Segment Start: Supplied information

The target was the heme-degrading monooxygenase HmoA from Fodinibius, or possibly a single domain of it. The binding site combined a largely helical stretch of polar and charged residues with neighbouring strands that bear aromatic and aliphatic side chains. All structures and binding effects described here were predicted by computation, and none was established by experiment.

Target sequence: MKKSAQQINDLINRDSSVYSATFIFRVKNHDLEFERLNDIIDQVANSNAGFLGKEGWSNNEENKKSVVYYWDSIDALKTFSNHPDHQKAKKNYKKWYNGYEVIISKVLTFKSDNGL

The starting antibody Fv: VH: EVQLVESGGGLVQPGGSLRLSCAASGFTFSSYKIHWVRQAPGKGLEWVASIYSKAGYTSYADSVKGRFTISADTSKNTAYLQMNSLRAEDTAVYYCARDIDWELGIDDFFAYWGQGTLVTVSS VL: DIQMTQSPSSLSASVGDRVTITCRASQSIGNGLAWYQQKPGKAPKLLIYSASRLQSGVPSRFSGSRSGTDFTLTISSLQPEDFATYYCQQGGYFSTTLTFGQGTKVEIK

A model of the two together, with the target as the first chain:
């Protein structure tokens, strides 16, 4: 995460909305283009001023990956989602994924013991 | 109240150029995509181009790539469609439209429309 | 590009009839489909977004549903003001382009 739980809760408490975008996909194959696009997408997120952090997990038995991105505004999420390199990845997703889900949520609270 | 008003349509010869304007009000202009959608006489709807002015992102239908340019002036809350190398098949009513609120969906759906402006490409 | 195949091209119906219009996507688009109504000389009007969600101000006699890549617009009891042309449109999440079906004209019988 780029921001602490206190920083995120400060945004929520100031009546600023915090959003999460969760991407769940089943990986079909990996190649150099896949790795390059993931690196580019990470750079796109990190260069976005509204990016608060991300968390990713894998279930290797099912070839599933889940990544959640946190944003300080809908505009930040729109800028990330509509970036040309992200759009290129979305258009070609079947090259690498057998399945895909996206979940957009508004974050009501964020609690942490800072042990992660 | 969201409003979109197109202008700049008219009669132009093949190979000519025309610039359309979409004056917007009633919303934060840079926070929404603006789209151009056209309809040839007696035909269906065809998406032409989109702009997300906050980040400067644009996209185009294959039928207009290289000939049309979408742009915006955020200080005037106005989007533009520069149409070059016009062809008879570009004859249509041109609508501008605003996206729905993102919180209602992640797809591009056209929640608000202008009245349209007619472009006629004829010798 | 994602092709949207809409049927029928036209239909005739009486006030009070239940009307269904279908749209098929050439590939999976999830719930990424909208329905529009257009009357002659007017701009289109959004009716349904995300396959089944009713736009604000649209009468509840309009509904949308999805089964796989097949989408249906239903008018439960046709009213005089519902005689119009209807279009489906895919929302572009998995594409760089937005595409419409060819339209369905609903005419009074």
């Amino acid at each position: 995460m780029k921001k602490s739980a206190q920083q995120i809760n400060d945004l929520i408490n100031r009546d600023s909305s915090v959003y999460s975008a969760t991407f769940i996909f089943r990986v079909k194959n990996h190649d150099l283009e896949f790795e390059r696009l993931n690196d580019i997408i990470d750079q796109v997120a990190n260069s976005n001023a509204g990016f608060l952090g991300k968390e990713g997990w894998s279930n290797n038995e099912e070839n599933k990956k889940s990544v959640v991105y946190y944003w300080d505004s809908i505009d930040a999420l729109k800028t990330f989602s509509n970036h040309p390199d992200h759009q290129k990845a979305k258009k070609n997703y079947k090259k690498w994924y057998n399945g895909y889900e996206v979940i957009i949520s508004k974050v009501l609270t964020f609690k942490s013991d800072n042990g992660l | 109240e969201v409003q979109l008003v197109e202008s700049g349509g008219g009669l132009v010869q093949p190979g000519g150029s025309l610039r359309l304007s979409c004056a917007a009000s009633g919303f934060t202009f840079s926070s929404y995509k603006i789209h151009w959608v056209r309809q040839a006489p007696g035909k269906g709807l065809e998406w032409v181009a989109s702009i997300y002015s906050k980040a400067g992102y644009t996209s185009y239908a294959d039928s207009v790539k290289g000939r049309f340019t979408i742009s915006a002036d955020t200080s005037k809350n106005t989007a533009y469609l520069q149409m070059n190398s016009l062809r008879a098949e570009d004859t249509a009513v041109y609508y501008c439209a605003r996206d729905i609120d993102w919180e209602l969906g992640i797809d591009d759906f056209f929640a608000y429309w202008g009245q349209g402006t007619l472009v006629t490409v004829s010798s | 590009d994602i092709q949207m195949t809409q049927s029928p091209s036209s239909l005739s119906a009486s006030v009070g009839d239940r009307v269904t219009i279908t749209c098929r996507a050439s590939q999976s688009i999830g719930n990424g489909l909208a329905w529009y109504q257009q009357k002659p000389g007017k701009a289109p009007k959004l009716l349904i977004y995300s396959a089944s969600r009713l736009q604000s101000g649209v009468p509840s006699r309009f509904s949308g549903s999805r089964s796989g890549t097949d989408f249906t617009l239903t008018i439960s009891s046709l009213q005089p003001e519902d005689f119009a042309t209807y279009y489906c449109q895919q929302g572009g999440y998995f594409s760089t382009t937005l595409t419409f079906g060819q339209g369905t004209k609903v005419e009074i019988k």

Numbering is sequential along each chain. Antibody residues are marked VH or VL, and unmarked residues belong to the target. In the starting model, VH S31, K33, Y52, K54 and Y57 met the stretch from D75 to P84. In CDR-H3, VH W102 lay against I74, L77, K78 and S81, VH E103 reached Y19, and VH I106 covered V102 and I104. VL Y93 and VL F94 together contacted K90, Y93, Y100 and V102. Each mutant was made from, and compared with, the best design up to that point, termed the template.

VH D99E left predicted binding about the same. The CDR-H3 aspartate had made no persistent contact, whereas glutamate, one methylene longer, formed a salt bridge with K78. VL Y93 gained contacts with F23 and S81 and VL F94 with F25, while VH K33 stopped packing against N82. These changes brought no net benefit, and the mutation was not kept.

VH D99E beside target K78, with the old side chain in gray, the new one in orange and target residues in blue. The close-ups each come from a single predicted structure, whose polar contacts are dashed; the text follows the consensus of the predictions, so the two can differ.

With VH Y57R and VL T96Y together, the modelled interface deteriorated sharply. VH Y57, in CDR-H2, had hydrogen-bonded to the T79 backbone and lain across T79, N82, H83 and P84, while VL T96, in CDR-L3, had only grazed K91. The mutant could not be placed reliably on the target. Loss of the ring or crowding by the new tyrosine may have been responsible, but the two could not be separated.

Segment End: Supplied information

What the task asks
An exact copy of the lines above, from the one containing "The starting antibody" through the one containing "A model of the", is the whole of the answer.

Response
The starting antibody Fv: VH: EVQLVESGGGLVQPGGSLRLSCAASGFTFSSYKIHWVRQAPGKGLEWVASIYSKAGYTSYADSVKGRFTISADTSKNTAYLQMNSLRAEDTAVYYCARDIDWELGIDDFFAYWGQGTLVTVSS VL: DIQMTQSPSSLSASVGDRVTITCRASQSIGNGLAWYQQKPGKAPKLLIYSASRLQSGVPSRFSGSRSGTDFTLTISSLQPEDFATYYCQQGGYFSTTLTFGQGTKVEIK

A model of the two together, with the target as the first chain:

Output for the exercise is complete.